The project is subject to the following limitations:

Data:

• Majority of food items in the survey dataset have non-standard units of measurement e.g. cup sizes are measured using repurposed cans, not standard cup measurement. Additionally, there are possible measurement inaccuracies due to erroneous or missing data in survey responses. Thus, there might have been discrepancies during the food items nutrient conversion process.

• Ideally, the CSI index should be computed based on frequency (e.g. count of days) of coping behaviors. However, the survey data records the responses to coping behaviors using Yes/No responses. This means our computed CSI values may be biased.

• Ideally food baskets should be based on data from national food intake surveys but due to data unavailability, our project uses general household survey data instead.
• The U.S. FDA daily reference values were used since the daily reference values by the Nigerian NAFDAC were unobtainable.
• Only one week’s food expenditure is considered for our food basket design.

Analytical:

• The prediction accuracy of the best performing model was lower than 60% indicating that there could be other features outside the dataset that are better predictors of food insecurity level which are currently not considered in our model.

• Limited food nutrients are considered, hence, the optimized food baskets are not aimed at defining optimized diets.
• Cost calculated is only the cost of food items; thus, extra costs incurred for food processing, preparation and storage are not considered.

Economic:

• Food prices are subject to seasonal fluctuations and volatility because of the global market and local retailer selling policies.

Future Work

• Improve classification model by considering more features related to household financial status and food access e.g. nearness to markets or supermarkets, availability of food items in community.

• Incorporate fuller nutrient constraints such as Recommended Nutrient Intake (RNI), Estimated Energy Requirements (EER) and utilize macronutrient distribution range to allow for flexibility of the optimization model.

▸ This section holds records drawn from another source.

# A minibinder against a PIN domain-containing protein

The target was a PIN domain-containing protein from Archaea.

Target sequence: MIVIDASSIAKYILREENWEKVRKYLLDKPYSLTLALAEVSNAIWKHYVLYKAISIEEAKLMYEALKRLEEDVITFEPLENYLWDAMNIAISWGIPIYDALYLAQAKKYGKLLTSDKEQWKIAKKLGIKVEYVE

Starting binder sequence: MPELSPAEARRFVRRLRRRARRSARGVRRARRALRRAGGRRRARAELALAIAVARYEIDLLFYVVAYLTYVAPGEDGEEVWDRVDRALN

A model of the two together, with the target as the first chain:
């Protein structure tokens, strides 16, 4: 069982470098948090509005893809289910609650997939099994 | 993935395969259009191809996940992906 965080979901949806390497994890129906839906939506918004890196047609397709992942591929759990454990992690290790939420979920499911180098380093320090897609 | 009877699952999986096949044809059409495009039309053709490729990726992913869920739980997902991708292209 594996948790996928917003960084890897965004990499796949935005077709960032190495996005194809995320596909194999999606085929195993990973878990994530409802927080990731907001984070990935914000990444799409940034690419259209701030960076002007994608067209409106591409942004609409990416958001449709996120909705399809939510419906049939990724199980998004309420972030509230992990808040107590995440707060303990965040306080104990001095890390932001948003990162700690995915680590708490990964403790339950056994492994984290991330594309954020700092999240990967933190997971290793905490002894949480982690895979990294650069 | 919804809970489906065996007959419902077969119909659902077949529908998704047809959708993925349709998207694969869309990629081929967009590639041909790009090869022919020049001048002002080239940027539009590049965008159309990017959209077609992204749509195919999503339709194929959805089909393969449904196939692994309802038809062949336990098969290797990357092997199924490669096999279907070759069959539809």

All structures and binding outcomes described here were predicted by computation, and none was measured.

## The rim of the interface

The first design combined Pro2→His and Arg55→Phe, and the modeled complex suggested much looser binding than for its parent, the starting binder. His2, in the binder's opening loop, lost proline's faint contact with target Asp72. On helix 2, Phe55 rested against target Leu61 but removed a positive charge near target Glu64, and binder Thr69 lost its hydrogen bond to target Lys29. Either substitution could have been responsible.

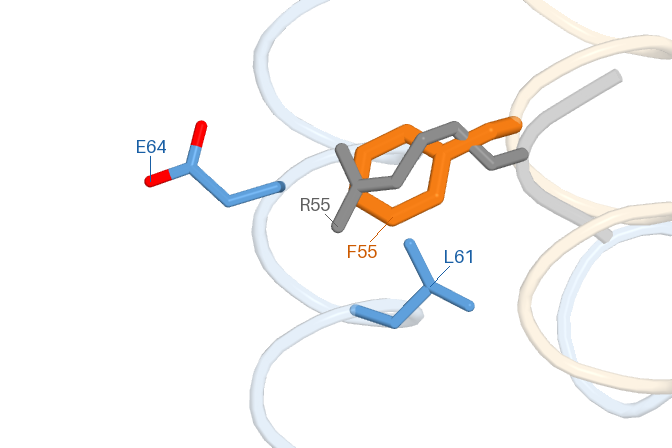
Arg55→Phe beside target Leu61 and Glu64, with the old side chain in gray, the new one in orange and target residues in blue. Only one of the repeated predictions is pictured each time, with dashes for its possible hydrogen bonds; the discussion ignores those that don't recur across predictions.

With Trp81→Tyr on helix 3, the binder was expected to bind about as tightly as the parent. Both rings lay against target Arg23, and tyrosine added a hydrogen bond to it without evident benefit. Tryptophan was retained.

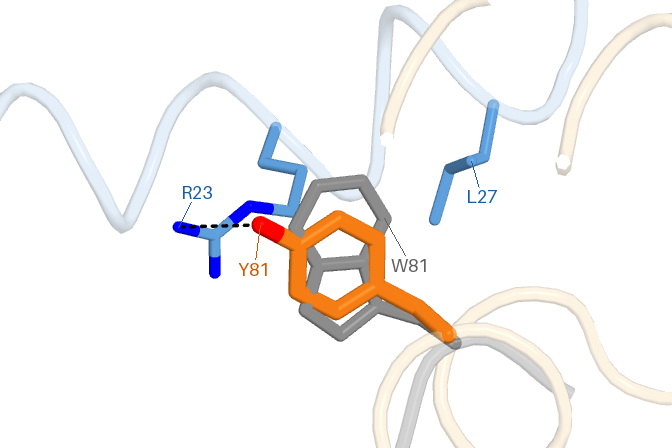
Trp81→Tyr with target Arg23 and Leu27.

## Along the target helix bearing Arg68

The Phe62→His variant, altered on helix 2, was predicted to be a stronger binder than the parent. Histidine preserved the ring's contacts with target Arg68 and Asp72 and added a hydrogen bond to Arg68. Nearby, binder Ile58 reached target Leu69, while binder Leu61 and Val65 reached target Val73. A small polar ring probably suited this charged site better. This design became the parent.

• Design food baskets for different household members and sectors (i.e. urban and rural) since household members might have different dietary requirements and different sectors have different food prices and food item availability.

• Incorporate more food items into candidate food item list and create food groups with weights to ensure energy-giving and nutritious food items receive higher priority in food basket inclusion.

• Switch from a deterministic to a stochastic food basket optimization model through simulation (simulating what the optimal food basket would look like with different weekly expenditure as an expense constraint). This could address the issue of households who spend less than the median weekly food expenditure of their household group not being able to afford the optimized food basket designed for their subgroup.